DATA ::
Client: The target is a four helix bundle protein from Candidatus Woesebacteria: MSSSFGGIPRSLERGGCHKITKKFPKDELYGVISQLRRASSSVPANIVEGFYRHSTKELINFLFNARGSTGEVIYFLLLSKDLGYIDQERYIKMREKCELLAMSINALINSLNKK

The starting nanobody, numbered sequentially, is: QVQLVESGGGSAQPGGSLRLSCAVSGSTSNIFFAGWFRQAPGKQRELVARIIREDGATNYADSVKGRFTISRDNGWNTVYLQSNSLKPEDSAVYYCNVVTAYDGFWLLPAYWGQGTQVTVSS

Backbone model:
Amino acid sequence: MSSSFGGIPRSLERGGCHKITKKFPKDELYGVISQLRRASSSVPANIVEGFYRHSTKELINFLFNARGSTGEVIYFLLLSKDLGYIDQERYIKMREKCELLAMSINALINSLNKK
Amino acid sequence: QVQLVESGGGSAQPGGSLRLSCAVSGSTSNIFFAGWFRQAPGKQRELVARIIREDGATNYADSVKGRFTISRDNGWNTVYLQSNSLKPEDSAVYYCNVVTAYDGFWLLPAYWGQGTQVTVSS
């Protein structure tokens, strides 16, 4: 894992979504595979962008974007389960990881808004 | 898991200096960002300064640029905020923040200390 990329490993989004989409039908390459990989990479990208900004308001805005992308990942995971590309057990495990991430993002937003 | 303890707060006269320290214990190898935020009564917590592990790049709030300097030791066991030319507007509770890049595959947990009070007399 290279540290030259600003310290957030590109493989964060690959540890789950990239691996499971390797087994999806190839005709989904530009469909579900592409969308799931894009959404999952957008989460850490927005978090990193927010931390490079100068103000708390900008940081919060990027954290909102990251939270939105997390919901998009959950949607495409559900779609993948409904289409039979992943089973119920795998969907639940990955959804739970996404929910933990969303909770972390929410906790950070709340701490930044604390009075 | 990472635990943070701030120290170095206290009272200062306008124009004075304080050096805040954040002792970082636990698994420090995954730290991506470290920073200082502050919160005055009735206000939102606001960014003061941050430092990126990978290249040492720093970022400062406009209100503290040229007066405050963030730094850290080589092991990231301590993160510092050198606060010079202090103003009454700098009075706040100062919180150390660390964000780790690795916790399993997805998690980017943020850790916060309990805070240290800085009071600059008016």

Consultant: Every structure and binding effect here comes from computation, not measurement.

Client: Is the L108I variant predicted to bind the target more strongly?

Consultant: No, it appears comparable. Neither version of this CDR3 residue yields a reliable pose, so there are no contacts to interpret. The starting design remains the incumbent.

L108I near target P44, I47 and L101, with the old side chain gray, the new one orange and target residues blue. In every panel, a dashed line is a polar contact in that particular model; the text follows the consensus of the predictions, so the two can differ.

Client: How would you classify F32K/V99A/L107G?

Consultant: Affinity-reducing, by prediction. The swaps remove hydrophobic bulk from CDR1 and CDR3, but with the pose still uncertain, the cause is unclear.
...
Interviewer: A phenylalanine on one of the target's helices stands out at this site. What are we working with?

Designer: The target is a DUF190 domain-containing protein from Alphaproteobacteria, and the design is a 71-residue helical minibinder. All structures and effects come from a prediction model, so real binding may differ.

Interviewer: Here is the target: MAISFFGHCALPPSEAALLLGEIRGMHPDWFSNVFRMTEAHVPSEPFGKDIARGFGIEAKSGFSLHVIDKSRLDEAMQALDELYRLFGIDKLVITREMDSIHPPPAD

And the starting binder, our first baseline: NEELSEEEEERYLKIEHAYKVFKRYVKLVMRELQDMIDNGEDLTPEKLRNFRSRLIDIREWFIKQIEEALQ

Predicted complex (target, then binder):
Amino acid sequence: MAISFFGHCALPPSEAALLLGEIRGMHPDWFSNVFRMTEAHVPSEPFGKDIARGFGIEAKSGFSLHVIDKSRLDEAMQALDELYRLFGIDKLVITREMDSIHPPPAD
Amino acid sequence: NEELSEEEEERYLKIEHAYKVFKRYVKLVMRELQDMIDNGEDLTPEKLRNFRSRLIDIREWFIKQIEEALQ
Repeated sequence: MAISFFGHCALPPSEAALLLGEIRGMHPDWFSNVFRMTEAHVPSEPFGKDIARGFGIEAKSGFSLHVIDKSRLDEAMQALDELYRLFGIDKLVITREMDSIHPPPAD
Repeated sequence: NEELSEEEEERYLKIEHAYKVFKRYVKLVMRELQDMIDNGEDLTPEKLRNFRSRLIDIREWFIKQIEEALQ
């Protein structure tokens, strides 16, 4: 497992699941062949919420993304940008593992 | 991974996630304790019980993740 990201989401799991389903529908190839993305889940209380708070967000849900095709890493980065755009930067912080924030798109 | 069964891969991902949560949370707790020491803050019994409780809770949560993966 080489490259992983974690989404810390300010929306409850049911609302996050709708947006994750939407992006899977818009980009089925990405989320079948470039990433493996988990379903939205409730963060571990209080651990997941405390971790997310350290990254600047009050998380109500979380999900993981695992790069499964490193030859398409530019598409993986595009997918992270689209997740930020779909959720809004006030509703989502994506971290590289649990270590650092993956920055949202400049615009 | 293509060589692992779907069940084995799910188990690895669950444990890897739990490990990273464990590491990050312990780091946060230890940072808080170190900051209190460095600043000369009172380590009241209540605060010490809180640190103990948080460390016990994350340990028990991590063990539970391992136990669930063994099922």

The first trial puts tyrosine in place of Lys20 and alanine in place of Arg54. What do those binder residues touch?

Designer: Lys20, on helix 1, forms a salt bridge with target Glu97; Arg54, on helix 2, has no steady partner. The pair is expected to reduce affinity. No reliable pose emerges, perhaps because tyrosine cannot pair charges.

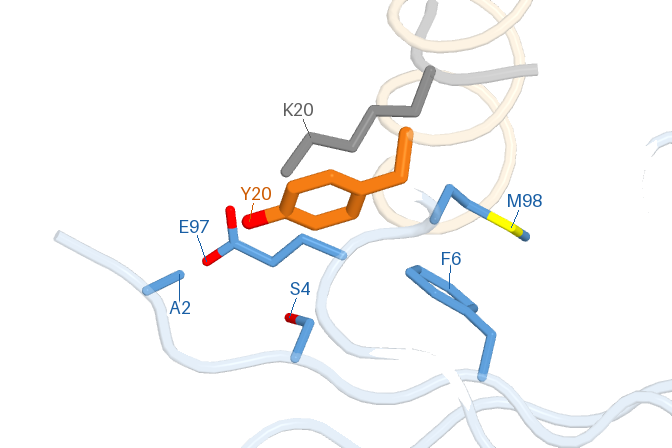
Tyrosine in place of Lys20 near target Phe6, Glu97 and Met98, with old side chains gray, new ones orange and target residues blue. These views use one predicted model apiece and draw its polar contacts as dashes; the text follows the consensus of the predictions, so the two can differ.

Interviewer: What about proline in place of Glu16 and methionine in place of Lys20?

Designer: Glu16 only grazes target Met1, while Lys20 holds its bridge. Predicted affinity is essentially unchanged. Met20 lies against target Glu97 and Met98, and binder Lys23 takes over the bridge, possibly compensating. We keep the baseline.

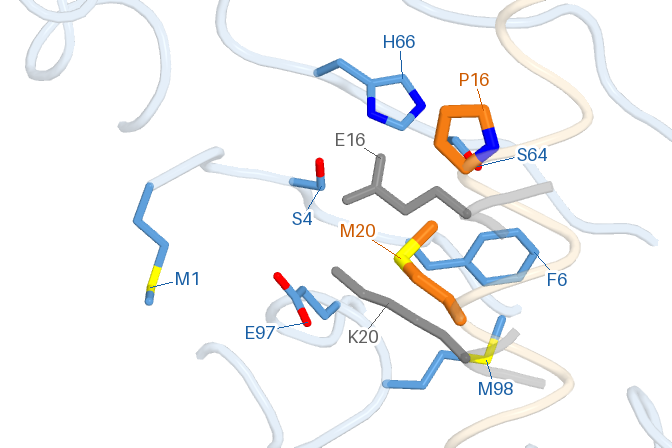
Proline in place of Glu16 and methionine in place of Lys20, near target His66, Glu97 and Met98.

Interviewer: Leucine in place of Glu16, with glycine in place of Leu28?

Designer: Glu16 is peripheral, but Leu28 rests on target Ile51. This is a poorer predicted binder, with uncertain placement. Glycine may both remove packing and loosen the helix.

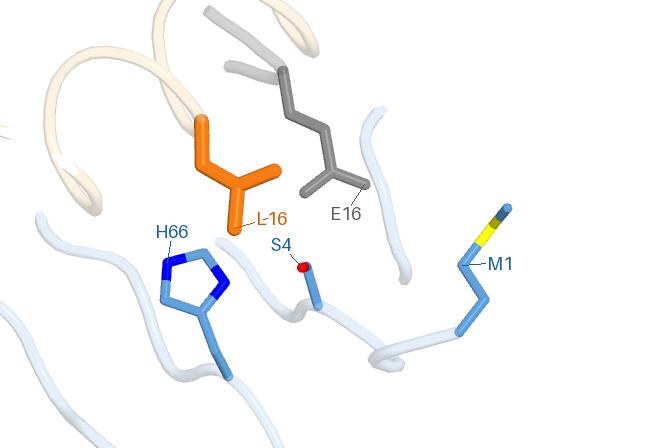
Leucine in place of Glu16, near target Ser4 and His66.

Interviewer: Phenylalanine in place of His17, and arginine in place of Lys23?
==
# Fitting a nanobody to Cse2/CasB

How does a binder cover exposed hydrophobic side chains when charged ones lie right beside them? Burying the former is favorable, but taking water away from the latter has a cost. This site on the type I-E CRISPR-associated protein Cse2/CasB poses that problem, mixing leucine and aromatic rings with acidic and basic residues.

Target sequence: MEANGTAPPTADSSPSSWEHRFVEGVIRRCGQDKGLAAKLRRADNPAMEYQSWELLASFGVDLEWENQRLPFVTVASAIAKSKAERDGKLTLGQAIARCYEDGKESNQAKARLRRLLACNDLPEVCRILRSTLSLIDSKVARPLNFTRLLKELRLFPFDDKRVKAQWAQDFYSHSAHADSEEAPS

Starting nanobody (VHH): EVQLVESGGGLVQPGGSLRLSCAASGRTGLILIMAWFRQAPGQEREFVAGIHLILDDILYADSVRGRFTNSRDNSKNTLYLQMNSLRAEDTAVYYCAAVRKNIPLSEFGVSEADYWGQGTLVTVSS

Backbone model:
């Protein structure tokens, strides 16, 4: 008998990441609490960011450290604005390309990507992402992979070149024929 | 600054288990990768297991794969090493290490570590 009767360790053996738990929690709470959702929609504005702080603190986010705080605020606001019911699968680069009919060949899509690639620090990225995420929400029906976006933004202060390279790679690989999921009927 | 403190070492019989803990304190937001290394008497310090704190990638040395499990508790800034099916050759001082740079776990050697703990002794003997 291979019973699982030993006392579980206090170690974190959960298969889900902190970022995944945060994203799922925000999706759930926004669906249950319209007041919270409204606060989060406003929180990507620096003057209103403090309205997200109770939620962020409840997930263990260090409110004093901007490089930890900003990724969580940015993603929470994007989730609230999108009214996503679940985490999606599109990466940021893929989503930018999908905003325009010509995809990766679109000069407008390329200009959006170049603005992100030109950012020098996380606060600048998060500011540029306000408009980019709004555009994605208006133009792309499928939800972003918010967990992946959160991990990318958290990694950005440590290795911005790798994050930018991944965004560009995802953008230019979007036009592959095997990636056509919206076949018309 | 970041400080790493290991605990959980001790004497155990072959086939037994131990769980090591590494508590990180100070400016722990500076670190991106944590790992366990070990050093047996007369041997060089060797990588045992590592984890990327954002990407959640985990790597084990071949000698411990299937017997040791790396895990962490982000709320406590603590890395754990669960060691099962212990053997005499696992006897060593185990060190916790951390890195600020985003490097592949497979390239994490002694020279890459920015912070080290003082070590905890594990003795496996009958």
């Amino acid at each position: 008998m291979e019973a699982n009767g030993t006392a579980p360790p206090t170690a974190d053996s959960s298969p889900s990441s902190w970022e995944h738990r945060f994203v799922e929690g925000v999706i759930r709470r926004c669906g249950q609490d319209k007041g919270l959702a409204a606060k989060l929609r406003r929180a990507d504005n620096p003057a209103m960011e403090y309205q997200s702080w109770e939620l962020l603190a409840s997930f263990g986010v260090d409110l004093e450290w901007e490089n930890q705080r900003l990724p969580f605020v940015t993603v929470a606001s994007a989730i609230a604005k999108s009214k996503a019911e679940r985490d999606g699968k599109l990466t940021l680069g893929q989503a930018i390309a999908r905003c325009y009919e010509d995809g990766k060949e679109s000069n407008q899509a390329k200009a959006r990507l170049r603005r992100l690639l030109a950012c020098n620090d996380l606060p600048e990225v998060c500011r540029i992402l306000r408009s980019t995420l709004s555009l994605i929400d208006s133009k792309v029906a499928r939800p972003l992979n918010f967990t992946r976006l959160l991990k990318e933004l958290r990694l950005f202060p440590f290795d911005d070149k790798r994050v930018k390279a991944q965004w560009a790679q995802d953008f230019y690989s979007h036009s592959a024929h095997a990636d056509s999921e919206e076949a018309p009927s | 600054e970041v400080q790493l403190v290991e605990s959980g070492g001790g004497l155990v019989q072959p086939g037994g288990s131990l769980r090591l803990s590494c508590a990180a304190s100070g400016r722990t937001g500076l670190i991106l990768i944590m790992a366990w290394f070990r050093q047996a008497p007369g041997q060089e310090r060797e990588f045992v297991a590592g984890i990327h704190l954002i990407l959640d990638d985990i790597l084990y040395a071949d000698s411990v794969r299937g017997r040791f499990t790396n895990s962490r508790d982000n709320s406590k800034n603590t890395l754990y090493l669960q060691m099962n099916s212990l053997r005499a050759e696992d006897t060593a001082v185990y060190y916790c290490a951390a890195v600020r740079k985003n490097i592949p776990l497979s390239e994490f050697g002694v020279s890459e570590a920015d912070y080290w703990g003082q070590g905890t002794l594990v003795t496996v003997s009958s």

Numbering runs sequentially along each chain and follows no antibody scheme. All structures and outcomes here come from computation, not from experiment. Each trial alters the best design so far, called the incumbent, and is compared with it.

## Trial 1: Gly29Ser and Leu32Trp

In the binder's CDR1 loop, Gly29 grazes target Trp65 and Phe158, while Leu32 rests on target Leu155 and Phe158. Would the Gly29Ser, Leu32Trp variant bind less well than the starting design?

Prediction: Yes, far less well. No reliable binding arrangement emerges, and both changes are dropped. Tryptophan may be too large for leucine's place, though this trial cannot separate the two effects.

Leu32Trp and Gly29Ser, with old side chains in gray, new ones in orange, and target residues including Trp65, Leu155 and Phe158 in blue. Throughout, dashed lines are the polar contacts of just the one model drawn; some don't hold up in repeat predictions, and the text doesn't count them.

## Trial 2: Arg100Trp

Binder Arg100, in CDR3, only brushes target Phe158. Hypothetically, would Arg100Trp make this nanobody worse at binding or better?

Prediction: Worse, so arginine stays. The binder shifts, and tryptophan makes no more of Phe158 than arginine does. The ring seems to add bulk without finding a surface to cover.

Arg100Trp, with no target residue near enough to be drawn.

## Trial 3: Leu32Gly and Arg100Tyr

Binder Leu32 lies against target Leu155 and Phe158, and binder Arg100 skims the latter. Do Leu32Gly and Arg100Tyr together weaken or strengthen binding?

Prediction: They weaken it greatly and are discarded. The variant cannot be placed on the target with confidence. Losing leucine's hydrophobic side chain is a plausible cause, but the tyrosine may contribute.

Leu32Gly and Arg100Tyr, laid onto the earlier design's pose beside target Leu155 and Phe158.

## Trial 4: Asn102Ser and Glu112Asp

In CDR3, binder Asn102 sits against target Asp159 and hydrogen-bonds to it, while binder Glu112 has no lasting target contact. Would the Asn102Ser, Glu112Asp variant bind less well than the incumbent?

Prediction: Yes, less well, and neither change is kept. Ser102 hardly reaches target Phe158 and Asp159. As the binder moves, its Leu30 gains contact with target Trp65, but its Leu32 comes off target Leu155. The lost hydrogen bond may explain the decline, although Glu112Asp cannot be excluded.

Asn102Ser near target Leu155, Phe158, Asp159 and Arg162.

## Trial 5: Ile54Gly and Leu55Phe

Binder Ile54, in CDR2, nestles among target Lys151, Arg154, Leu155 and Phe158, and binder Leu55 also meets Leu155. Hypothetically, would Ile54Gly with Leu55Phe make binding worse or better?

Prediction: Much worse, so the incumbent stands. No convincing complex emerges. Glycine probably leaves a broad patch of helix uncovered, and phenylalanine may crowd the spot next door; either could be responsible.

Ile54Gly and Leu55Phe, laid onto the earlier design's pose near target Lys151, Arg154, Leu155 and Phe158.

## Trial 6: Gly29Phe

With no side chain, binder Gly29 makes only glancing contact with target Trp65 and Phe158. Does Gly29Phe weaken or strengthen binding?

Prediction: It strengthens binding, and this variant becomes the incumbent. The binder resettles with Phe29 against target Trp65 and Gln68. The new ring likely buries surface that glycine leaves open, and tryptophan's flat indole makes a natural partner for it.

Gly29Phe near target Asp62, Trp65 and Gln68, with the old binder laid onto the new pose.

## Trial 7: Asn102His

PROBLEM TO SOLVE ::
From the line containing "Ile54Gly and Leu55Phe, laid" down to the line containing "## Trial 7: Asn102His" in the material above, reproduce every line exactly, including the two end lines.

RESPONSE AREA ::
Ile54Gly and Leu55Phe, laid onto the earlier design's pose near target Lys151, Arg154, Leu155 and Phe158.

## Trial 6: Gly29Phe

With no side chain, binder Gly29 makes only glancing contact with target Trp65 and Phe158. Does Gly29Phe weaken or strengthen binding?

Prediction: It strengthens binding, and this variant becomes the incumbent. The binder resettles with Phe29 against target Trp65 and Gln68. The new ring likely buries surface that glycine leaves open, and tryptophan's flat indole makes a natural partner for it.

Gly29Phe near target Asp62, Trp65 and Gln68, with the old binder laid onto the new pose.

## Trial 7: Asn102His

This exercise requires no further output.